[What you are asked to do]
Give again the entries below exactly, beginning at the first line and ending at the line with "In silico complex, binder".

[Input material]
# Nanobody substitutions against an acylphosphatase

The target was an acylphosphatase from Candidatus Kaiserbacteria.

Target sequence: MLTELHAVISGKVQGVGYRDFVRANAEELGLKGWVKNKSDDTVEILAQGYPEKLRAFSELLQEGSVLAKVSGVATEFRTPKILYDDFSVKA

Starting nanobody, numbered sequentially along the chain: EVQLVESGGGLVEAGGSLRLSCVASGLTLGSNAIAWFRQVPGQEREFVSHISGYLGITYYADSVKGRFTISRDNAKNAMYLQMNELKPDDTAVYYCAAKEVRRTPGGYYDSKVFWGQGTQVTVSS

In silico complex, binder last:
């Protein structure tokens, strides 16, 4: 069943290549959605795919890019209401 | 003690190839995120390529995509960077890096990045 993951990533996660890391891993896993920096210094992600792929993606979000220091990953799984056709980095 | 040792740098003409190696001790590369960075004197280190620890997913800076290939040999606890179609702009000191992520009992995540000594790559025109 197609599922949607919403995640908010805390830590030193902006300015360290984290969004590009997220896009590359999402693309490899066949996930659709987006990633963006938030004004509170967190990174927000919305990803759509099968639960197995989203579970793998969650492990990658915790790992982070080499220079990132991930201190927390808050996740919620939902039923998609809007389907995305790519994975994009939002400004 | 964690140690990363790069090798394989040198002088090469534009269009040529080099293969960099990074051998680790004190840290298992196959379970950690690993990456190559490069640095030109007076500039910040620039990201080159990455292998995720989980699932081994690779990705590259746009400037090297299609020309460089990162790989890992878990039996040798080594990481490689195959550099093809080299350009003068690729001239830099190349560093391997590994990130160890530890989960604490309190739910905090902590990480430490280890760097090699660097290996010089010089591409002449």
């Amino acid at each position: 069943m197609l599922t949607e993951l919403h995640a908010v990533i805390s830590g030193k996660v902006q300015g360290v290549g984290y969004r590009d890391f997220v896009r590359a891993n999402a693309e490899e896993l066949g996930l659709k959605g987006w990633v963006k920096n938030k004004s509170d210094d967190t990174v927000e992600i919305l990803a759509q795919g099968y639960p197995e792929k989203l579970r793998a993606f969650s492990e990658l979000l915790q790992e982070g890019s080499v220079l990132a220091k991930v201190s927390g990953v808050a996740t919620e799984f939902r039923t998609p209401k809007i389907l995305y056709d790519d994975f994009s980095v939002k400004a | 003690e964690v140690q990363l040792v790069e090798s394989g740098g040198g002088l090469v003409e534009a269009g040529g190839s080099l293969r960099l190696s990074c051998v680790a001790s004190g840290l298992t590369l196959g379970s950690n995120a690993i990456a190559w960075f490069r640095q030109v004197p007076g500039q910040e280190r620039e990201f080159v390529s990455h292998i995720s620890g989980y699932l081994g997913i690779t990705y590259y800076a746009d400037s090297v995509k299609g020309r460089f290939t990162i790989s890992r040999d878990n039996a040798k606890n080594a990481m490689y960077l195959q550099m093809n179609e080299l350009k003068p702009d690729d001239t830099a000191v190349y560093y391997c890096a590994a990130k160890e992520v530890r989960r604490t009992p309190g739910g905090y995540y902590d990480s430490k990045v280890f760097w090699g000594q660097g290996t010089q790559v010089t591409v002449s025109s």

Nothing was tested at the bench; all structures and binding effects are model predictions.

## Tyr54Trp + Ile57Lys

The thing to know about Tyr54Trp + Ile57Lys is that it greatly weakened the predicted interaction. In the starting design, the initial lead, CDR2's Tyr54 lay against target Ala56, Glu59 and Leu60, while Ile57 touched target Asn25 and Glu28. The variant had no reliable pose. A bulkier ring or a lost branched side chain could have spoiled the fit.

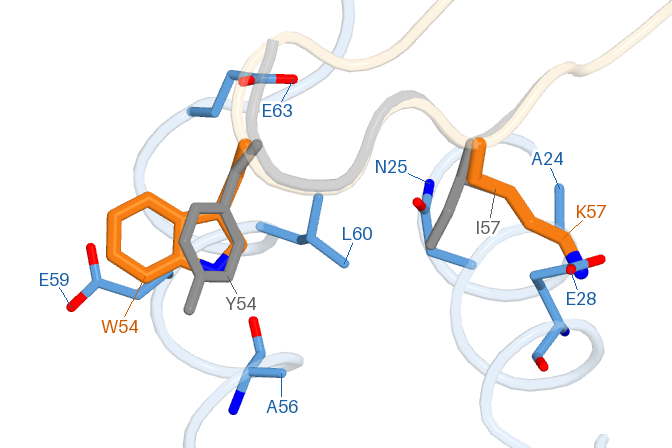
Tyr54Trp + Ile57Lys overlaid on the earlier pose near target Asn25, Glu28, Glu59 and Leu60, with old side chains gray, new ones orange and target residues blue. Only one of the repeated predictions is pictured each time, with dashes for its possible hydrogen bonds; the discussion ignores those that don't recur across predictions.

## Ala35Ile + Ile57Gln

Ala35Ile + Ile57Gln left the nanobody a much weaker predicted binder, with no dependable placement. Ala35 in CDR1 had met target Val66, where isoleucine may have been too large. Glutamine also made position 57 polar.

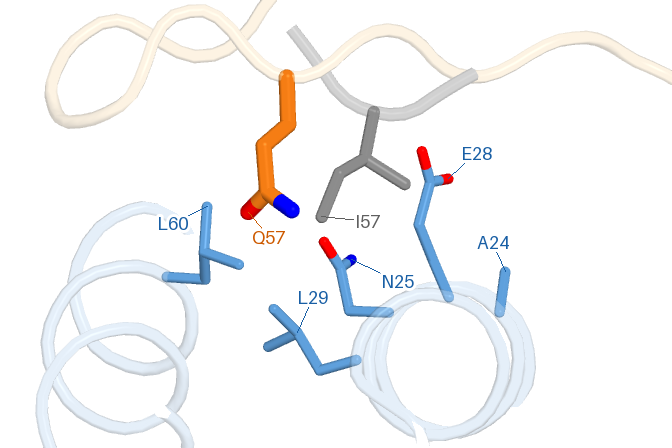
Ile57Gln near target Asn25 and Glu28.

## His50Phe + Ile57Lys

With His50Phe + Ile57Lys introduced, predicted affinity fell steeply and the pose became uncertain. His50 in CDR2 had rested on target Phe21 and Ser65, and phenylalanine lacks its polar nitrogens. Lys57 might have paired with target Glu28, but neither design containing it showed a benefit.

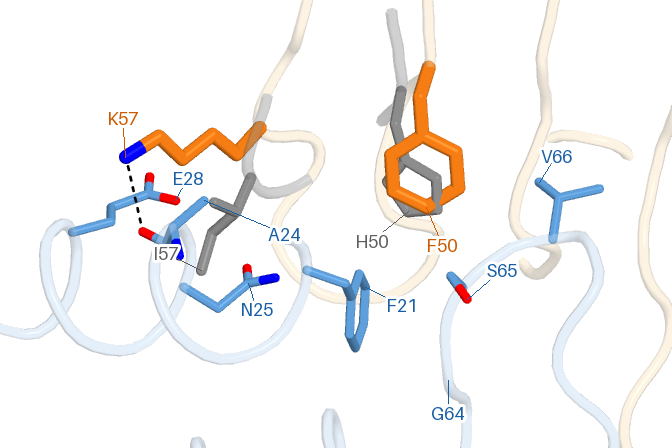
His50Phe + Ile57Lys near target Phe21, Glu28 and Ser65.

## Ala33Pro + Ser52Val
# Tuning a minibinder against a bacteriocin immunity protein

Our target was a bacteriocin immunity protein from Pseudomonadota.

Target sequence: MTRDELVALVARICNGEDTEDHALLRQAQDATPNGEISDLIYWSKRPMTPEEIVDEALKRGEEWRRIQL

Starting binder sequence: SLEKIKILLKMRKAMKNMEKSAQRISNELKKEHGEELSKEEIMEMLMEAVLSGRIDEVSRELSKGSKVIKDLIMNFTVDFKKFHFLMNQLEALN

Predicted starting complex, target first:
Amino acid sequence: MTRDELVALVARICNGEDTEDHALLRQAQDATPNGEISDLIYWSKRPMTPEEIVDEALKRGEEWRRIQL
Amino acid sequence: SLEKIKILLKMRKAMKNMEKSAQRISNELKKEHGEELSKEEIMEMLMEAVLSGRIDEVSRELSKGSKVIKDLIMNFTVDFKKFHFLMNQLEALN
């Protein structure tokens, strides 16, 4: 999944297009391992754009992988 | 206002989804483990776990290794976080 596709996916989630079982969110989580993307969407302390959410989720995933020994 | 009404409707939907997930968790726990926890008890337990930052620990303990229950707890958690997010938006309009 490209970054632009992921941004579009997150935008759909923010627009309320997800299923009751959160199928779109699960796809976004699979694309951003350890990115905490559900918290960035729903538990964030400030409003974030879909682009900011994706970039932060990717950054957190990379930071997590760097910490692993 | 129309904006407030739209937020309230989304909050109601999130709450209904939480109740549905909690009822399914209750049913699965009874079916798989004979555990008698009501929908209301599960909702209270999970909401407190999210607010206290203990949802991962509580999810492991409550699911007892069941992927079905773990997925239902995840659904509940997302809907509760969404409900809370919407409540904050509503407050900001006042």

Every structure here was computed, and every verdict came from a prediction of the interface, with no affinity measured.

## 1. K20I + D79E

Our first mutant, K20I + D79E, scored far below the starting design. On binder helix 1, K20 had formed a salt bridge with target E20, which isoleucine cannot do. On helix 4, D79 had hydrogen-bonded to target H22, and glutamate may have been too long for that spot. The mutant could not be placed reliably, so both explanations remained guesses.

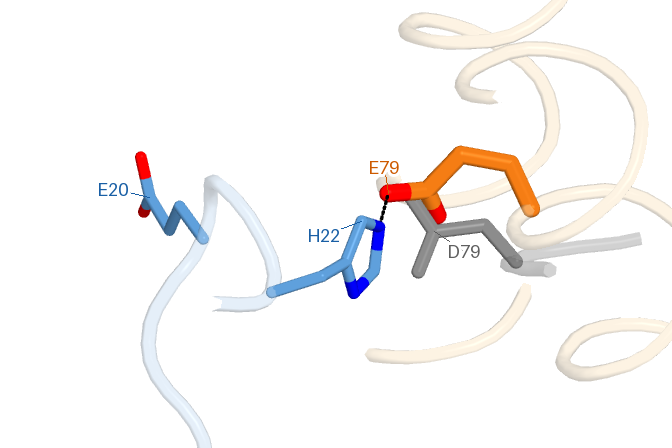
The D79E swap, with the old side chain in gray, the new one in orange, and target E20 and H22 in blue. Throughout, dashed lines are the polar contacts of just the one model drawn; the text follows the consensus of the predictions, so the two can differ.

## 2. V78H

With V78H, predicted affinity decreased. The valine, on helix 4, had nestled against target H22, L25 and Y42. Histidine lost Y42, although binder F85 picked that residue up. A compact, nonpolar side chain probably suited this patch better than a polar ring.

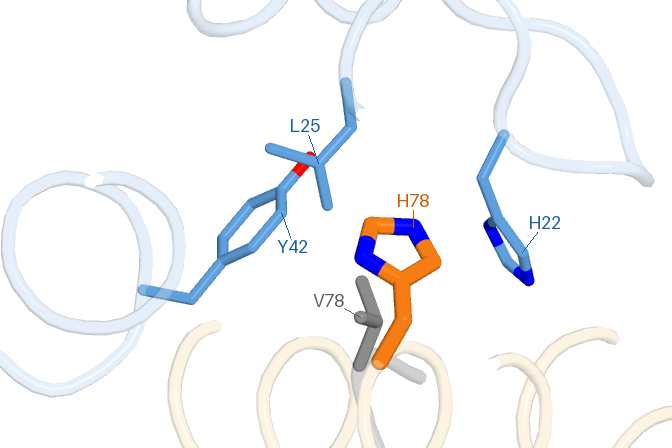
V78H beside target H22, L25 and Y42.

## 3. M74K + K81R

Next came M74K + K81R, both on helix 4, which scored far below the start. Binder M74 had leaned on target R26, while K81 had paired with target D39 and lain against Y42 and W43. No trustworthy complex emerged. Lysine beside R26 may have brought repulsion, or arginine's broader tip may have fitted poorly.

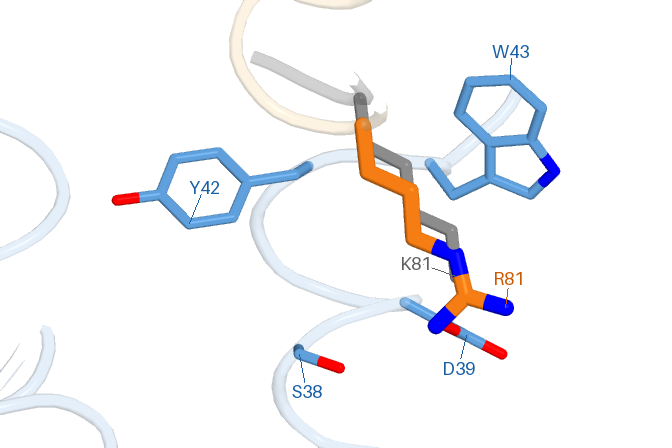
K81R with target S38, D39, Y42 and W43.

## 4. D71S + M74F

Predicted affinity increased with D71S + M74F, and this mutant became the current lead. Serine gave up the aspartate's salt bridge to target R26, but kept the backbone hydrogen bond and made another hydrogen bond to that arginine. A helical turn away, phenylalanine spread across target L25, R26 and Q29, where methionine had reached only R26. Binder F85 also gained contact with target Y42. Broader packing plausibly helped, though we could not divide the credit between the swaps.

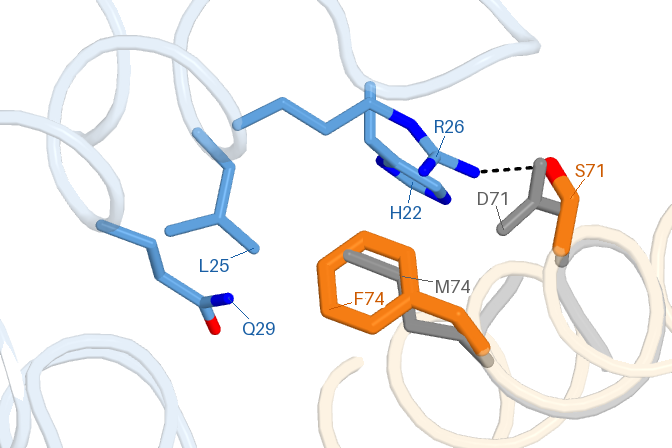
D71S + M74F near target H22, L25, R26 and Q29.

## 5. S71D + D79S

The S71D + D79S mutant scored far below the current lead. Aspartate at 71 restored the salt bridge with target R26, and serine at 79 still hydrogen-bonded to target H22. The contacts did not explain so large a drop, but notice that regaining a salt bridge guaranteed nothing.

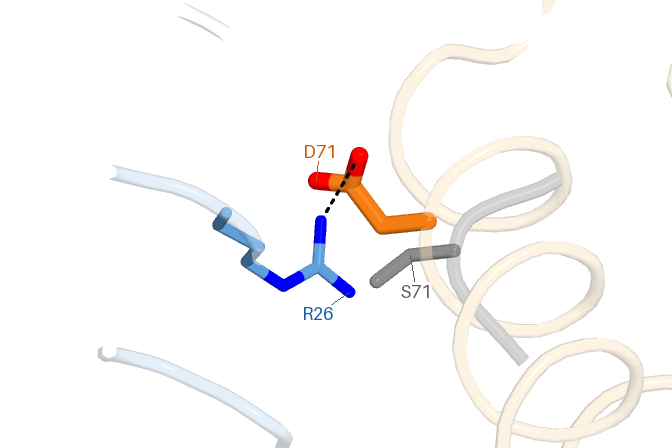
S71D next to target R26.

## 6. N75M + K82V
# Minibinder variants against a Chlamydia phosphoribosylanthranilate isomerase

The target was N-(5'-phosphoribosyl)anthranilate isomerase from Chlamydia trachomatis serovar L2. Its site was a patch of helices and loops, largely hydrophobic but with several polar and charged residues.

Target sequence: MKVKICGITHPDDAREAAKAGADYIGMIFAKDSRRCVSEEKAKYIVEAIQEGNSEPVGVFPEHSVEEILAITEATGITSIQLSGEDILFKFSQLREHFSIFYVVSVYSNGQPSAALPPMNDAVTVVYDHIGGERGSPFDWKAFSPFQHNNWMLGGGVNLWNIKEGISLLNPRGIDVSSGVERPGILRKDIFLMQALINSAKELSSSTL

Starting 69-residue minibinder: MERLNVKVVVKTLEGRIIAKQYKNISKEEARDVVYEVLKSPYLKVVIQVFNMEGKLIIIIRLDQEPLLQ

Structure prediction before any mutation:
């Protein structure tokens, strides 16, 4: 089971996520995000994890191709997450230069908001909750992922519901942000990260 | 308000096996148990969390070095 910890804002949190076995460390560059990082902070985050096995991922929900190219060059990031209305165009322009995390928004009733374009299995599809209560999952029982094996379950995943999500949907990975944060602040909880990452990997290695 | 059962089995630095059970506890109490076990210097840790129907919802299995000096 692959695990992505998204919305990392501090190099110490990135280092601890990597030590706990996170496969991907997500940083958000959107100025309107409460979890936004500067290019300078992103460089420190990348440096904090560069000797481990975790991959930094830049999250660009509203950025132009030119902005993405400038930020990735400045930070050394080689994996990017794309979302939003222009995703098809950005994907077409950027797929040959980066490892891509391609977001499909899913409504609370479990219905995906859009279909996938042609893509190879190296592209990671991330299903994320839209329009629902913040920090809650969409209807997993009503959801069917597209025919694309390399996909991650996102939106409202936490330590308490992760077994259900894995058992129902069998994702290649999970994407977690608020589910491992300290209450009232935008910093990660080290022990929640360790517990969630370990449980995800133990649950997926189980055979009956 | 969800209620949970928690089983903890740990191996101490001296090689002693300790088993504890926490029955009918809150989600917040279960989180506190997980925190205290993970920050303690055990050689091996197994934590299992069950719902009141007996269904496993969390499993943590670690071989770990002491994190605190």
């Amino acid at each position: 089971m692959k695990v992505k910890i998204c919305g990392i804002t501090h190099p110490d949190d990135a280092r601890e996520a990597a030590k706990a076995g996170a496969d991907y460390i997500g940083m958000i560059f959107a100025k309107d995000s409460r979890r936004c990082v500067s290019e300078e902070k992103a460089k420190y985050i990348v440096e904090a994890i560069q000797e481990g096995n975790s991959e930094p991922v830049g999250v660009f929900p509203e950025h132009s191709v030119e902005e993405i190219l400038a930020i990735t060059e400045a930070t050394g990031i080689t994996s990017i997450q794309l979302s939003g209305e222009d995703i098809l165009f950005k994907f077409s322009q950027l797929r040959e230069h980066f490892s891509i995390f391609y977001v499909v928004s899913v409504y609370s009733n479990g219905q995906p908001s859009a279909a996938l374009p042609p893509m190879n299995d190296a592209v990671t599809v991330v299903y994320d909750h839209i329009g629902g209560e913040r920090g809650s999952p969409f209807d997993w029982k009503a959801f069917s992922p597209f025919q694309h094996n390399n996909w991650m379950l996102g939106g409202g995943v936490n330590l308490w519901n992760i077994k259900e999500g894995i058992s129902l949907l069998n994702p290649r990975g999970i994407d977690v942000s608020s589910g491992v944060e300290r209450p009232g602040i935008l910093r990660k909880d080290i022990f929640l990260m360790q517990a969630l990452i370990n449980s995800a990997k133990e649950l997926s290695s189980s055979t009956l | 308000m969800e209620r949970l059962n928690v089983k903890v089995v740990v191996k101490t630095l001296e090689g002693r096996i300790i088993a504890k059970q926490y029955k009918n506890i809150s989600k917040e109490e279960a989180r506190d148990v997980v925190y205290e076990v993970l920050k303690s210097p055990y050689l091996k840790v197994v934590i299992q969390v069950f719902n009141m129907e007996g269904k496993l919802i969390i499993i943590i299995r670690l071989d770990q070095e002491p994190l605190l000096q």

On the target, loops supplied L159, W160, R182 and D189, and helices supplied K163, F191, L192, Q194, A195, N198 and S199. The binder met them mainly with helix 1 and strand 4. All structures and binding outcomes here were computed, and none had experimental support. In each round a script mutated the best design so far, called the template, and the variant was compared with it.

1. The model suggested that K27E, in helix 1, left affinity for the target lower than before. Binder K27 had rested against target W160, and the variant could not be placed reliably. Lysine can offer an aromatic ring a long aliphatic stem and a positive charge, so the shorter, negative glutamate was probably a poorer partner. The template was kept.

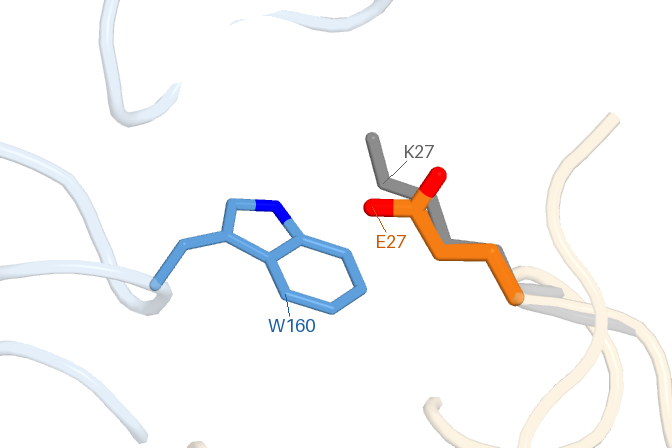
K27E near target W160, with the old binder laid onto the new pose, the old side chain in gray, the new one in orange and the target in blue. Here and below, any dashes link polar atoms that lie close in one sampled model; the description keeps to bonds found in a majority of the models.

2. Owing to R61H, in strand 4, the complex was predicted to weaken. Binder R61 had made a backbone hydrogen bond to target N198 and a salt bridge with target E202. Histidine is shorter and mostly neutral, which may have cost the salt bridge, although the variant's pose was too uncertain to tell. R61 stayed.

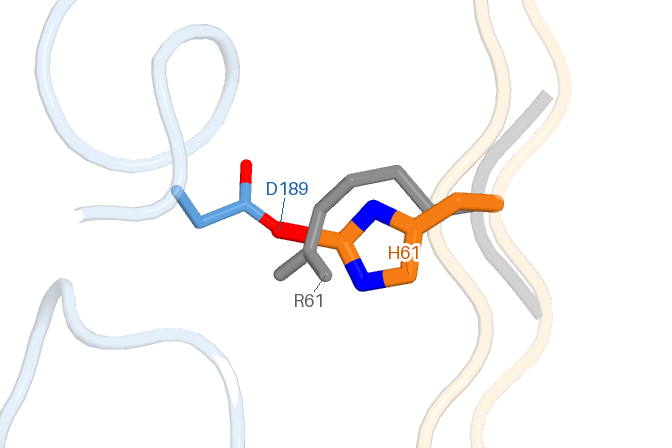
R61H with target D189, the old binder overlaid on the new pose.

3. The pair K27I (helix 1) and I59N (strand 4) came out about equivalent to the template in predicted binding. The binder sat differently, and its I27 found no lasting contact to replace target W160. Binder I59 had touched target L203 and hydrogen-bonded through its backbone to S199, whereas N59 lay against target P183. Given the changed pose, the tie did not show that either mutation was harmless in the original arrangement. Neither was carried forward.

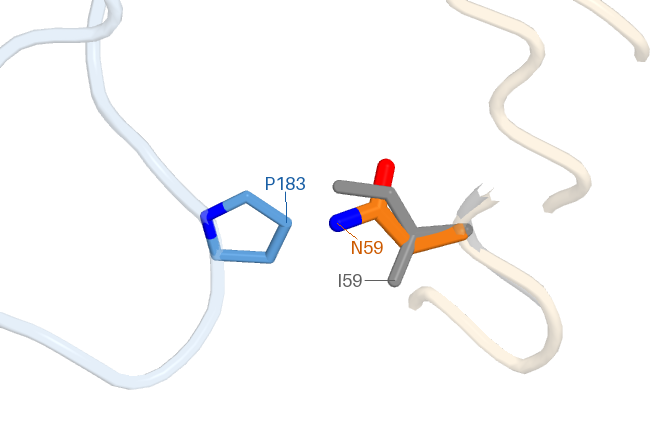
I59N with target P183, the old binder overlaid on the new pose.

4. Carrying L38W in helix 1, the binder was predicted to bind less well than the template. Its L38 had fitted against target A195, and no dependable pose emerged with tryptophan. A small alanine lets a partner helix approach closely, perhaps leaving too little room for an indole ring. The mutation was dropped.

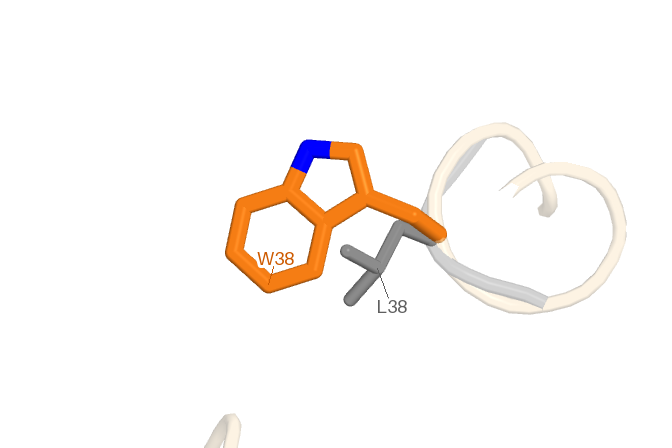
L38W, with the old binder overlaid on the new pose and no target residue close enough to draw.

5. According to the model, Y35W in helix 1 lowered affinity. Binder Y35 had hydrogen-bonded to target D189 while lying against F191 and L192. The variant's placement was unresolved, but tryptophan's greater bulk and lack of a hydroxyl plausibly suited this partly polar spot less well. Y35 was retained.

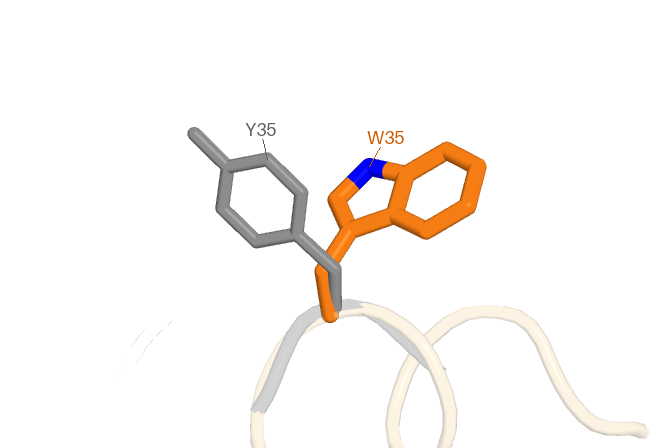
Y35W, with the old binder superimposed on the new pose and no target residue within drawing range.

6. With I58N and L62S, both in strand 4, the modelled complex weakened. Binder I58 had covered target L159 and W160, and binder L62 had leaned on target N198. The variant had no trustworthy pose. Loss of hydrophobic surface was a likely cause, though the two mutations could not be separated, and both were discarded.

[Result of the exercise]
# Nanobody substitutions against an acylphosphatase

The target was an acylphosphatase from Candidatus Kaiserbacteria.

Target sequence: MLTELHAVISGKVQGVGYRDFVRANAEELGLKGWVKNKSDDTVEILAQGYPEKLRAFSELLQEGSVLAKVSGVATEFRTPKILYDDFSVKA

Starting nanobody, numbered sequentially along the chain: EVQLVESGGGLVEAGGSLRLSCVASGLTLGSNAIAWFRQVPGQEREFVSHISGYLGITYYADSVKGRFTISRDNAKNAMYLQMNELKPDDTAVYYCAAKEVRRTPGGYYDSKVFWGQGTQVTVSS

In silico complex, binder last:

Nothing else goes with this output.